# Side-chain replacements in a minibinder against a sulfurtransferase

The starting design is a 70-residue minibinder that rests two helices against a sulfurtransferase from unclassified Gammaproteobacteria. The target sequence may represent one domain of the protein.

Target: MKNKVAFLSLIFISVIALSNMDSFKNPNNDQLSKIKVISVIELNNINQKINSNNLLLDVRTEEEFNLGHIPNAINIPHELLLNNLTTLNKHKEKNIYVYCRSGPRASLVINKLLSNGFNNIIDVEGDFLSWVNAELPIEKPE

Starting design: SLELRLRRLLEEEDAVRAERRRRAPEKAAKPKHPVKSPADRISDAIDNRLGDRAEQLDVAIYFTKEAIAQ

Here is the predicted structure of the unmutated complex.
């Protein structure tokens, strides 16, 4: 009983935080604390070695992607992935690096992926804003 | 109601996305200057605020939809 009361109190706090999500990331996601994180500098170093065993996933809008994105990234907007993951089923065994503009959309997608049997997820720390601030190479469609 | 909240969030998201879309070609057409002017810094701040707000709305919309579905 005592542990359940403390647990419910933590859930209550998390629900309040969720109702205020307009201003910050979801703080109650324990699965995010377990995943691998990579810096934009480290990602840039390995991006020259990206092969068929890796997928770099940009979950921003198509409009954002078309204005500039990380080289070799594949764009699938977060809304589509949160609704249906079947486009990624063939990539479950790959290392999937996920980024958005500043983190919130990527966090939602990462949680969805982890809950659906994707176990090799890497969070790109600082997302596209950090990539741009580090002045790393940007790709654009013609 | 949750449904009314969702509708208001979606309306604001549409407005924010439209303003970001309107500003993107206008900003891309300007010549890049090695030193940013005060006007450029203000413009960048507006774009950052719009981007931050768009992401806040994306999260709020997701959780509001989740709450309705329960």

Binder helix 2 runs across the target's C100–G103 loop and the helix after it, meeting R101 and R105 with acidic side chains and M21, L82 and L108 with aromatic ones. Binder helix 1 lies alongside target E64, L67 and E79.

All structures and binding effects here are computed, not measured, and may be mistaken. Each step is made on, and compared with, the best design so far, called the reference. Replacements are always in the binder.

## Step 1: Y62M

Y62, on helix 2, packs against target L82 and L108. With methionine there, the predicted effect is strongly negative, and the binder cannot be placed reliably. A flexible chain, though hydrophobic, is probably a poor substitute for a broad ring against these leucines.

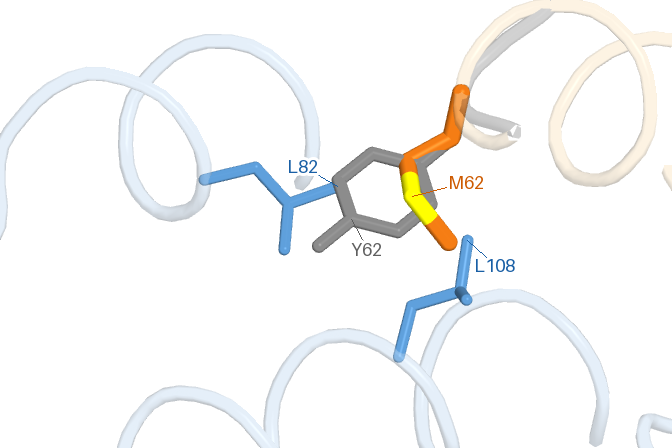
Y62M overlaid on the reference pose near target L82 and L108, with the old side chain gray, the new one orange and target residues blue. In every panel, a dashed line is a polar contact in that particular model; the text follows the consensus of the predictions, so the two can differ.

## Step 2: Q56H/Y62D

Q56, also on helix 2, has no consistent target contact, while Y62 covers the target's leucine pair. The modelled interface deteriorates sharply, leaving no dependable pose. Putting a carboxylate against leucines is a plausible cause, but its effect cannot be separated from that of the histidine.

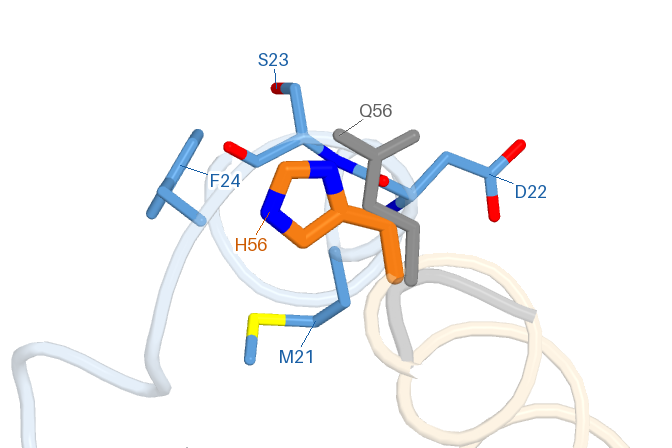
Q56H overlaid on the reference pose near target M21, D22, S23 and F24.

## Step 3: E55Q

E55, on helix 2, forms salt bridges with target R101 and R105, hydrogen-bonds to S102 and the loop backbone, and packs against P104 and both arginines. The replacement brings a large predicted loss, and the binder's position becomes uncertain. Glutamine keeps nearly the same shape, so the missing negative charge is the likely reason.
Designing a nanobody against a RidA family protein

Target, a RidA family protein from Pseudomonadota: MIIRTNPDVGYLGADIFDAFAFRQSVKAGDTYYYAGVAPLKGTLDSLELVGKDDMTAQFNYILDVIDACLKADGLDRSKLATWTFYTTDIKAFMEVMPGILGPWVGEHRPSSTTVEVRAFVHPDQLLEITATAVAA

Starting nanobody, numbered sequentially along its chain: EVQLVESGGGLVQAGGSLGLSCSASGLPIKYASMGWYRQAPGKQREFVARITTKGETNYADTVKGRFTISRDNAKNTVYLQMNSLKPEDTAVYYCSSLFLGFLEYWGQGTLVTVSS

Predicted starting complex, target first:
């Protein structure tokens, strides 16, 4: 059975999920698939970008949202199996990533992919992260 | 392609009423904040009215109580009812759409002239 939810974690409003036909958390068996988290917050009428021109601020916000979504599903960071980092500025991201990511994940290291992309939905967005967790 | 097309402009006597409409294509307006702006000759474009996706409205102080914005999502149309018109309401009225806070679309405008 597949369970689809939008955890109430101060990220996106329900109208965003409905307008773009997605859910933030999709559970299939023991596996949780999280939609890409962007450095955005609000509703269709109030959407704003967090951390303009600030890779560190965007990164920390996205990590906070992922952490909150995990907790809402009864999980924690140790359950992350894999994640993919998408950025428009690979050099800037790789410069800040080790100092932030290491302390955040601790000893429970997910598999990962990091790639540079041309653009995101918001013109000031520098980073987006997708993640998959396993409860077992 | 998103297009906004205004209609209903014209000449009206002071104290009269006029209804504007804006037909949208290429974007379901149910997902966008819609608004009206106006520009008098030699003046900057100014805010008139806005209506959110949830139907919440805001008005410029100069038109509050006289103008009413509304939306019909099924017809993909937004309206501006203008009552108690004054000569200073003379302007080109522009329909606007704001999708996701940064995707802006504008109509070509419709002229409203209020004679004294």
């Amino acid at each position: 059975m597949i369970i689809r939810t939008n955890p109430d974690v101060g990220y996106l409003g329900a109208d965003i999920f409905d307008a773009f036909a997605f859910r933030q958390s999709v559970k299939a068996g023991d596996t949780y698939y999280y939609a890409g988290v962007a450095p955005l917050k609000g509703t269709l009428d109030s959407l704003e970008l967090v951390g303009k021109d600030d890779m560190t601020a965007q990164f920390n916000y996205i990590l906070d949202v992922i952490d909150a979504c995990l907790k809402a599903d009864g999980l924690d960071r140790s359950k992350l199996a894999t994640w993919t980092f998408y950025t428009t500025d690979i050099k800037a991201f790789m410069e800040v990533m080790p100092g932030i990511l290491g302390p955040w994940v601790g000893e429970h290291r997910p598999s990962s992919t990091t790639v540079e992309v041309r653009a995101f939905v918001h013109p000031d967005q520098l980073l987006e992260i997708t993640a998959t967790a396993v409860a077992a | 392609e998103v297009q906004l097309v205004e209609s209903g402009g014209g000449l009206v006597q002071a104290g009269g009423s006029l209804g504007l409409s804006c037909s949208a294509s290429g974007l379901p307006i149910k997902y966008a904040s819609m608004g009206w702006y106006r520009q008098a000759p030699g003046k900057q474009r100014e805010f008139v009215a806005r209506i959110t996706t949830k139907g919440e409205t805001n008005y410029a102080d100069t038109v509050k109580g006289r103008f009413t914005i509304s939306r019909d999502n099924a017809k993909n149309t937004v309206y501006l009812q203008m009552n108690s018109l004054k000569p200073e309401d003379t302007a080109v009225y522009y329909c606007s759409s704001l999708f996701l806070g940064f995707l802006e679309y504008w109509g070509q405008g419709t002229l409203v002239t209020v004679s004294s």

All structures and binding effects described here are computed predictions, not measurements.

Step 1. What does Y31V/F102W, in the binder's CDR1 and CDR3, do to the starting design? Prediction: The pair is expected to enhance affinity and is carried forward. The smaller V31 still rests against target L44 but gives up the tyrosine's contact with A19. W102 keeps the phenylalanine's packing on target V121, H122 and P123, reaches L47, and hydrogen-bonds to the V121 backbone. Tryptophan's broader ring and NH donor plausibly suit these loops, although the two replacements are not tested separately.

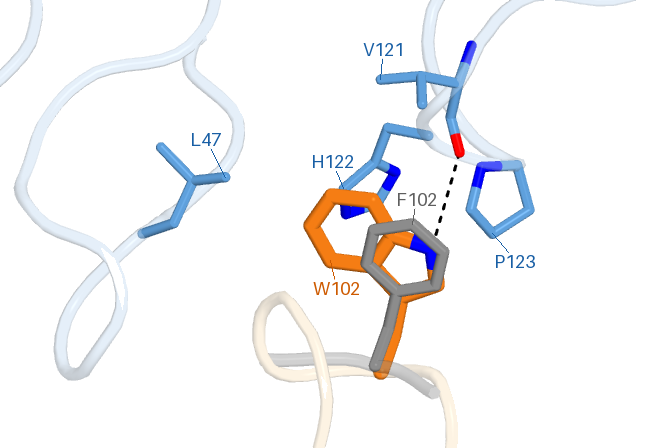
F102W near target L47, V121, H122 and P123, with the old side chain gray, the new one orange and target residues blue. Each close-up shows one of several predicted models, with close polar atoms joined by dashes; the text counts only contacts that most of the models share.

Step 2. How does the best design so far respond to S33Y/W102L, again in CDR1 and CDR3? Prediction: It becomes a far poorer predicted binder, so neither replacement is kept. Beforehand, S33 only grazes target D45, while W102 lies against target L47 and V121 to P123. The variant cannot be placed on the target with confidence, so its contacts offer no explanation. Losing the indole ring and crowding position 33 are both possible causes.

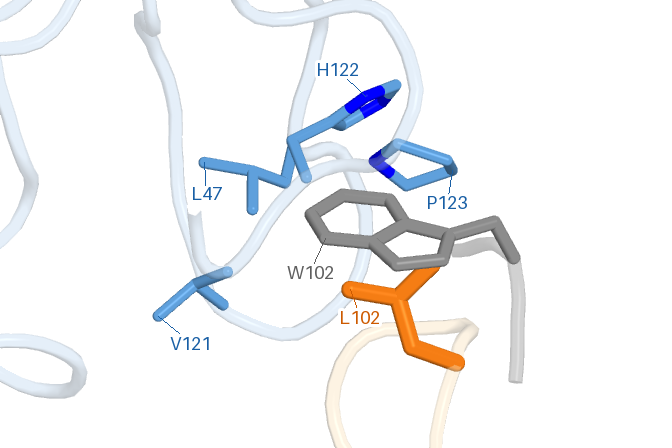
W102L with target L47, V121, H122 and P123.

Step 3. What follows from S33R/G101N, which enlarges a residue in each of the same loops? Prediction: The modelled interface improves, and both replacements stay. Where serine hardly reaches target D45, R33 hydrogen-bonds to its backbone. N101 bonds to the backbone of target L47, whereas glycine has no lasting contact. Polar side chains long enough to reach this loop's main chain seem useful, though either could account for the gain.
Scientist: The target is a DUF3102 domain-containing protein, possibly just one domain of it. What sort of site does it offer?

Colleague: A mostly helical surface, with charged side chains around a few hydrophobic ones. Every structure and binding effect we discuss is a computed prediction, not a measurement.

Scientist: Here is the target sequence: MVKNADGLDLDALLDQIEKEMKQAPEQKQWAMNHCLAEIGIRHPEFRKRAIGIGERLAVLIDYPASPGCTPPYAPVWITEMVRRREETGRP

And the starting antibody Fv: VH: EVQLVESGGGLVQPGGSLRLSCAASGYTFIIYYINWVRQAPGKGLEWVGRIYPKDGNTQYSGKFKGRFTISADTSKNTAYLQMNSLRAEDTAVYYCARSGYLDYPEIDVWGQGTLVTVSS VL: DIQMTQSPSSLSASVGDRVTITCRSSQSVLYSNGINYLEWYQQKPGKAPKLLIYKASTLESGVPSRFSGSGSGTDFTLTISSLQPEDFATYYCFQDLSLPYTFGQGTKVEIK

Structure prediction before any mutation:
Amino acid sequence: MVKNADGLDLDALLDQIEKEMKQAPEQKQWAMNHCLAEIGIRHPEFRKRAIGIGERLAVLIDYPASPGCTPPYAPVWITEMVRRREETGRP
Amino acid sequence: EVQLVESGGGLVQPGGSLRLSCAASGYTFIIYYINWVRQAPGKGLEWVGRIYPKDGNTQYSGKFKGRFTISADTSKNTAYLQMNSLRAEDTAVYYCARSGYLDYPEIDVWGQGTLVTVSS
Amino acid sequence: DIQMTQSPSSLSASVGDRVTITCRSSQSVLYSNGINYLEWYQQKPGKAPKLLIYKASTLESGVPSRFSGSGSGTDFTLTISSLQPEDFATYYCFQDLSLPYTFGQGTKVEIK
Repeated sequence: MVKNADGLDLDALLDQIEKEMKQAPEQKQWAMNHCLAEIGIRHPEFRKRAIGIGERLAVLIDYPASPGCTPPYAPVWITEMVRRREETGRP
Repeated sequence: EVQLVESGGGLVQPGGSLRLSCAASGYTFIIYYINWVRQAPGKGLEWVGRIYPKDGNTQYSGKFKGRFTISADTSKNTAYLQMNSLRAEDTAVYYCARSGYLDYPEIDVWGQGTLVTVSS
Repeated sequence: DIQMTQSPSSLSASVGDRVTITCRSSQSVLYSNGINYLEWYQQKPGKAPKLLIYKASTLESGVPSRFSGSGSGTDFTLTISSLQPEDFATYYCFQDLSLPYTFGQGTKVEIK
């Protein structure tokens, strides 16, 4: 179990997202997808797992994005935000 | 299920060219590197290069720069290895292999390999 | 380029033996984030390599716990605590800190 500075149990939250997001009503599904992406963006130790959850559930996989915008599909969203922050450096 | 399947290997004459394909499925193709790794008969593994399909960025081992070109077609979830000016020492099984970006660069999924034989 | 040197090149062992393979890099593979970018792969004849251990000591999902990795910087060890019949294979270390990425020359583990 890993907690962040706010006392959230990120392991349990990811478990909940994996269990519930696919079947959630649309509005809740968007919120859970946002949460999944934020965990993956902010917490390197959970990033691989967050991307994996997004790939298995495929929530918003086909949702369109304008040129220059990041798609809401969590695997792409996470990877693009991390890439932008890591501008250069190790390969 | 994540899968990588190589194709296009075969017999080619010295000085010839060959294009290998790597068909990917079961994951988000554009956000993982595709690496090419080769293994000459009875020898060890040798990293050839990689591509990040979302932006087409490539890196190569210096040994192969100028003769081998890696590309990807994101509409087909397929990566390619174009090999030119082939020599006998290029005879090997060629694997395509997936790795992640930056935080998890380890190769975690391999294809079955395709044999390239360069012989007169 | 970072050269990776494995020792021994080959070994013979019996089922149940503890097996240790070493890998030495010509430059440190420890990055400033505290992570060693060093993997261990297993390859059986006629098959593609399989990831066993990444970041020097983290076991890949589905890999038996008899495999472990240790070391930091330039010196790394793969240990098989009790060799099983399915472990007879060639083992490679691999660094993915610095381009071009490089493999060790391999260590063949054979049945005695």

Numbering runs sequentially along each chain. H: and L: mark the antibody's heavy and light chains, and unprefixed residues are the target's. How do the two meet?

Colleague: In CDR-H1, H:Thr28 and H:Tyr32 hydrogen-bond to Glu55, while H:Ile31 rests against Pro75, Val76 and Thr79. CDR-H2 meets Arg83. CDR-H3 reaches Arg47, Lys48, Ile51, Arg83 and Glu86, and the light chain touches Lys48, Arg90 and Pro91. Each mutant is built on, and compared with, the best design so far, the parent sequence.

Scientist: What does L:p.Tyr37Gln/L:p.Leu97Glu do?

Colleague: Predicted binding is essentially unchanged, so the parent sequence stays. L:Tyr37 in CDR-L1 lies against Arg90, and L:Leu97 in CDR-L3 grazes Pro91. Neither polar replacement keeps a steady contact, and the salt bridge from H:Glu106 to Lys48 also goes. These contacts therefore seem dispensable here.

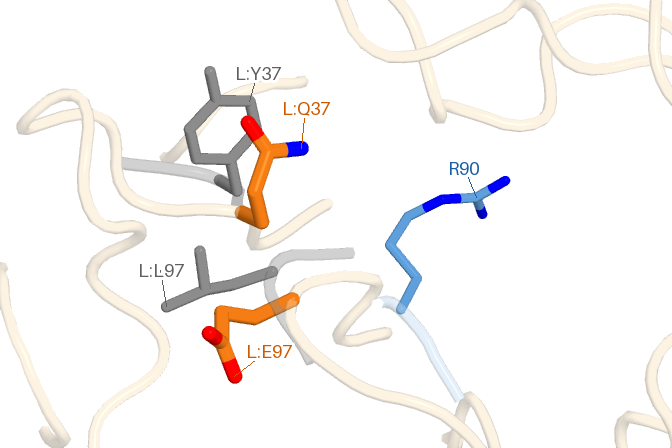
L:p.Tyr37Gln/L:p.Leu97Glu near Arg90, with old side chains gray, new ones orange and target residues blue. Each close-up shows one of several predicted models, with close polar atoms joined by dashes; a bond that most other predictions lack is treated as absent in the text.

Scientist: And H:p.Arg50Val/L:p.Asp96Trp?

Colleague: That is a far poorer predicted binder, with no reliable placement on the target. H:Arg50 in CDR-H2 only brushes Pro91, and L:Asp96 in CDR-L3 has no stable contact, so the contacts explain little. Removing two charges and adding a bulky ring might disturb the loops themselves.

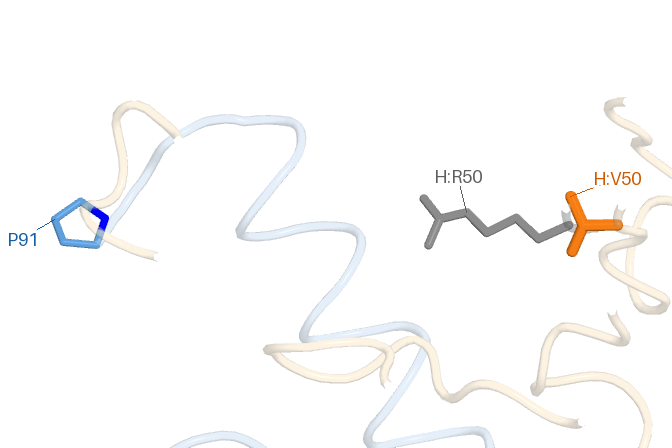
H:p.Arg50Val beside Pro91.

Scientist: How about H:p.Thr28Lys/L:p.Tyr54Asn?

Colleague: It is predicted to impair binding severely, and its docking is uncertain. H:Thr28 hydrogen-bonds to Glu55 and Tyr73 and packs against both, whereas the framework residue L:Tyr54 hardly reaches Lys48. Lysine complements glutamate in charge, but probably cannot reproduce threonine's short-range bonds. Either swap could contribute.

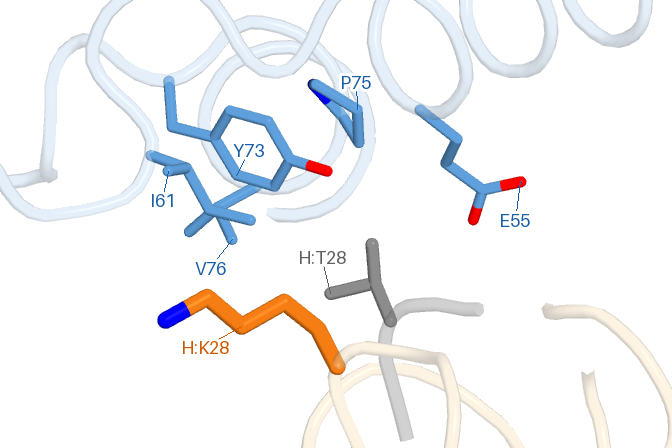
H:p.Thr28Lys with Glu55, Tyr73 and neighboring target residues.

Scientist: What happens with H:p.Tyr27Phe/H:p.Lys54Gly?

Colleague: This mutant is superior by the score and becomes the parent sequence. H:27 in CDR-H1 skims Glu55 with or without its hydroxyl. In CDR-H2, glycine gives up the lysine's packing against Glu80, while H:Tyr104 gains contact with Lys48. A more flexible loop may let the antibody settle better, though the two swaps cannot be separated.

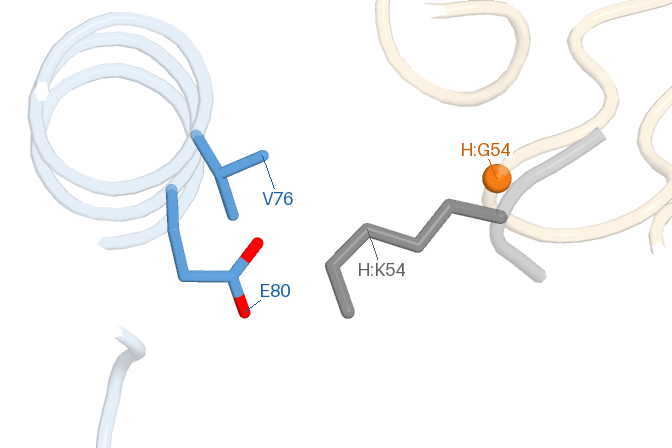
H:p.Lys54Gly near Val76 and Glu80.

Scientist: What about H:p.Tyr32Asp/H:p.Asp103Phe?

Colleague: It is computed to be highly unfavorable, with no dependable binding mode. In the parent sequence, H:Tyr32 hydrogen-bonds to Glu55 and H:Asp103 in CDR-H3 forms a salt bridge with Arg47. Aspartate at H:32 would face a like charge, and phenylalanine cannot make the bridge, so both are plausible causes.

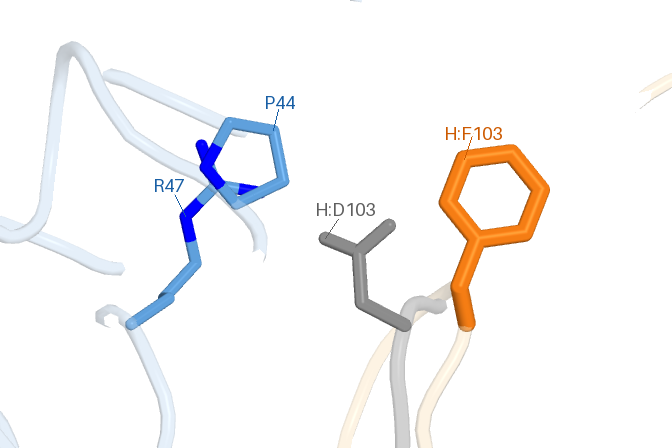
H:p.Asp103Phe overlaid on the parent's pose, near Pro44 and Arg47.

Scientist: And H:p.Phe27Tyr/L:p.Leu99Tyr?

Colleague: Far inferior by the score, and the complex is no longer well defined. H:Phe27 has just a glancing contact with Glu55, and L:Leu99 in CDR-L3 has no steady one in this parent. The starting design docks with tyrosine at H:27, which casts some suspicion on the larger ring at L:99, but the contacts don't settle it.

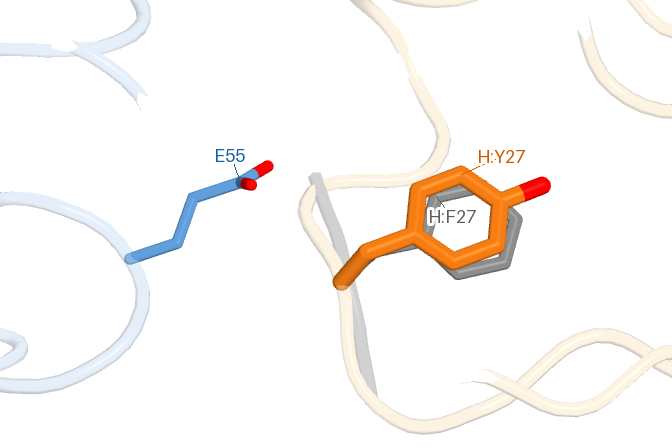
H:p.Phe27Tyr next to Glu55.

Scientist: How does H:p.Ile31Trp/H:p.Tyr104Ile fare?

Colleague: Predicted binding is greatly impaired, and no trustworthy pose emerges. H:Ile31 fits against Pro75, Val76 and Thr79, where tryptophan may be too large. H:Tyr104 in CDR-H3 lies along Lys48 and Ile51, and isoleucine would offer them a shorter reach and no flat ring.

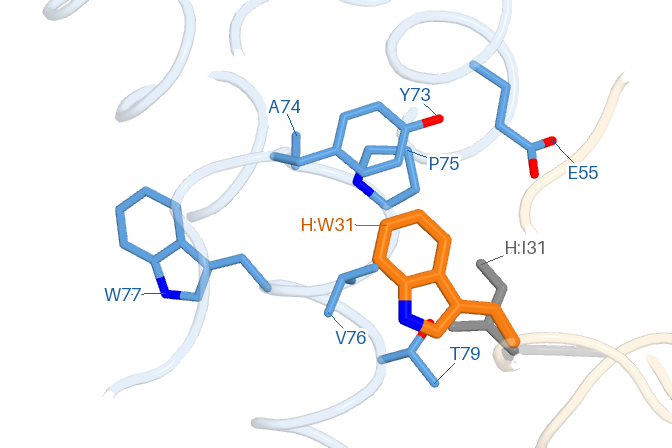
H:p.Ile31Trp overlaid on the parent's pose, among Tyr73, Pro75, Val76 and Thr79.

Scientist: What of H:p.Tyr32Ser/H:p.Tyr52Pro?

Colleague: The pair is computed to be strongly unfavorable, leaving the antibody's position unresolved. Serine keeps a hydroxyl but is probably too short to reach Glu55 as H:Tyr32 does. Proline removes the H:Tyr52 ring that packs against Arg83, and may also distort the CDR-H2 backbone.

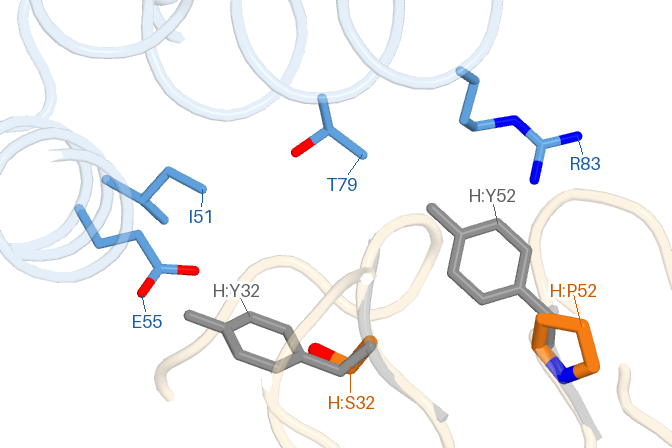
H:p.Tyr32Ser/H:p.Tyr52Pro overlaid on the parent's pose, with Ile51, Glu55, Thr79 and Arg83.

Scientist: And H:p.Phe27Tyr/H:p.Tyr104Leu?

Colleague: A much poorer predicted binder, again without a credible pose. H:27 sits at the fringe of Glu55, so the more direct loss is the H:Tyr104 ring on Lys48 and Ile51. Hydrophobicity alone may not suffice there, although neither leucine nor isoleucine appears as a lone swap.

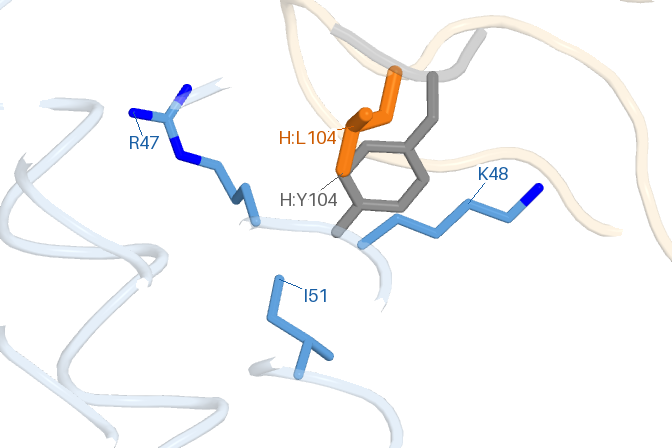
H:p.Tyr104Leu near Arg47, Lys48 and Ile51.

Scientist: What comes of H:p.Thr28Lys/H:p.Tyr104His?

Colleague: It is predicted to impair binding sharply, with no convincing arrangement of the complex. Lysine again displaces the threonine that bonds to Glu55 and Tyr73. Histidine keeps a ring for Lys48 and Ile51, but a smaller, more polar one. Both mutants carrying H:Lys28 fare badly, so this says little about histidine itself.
######
### About this task
All that belongs in the answer is the lines from the start of the entries above through the line containing "Here is the predicted", each given exactly.

### Problem solution
# Side-chain replacements in a minibinder against a sulfurtransferase

The starting design is a 70-residue minibinder that rests two helices against a sulfurtransferase from unclassified Gammaproteobacteria. The target sequence may represent one domain of the protein.

Target: MKNKVAFLSLIFISVIALSNMDSFKNPNNDQLSKIKVISVIELNNINQKINSNNLLLDVRTEEEFNLGHIPNAINIPHELLLNNLTTLNKHKEKNIYVYCRSGPRASLVINKLLSNGFNNIIDVEGDFLSWVNAELPIEKPE

Starting design: SLELRLRRLLEEEDAVRAERRRRAPEKAAKPKHPVKSPADRISDAIDNRLGDRAEQLDVAIYFTKEAIAQ

Here is the predicted structure of the unmutated complex.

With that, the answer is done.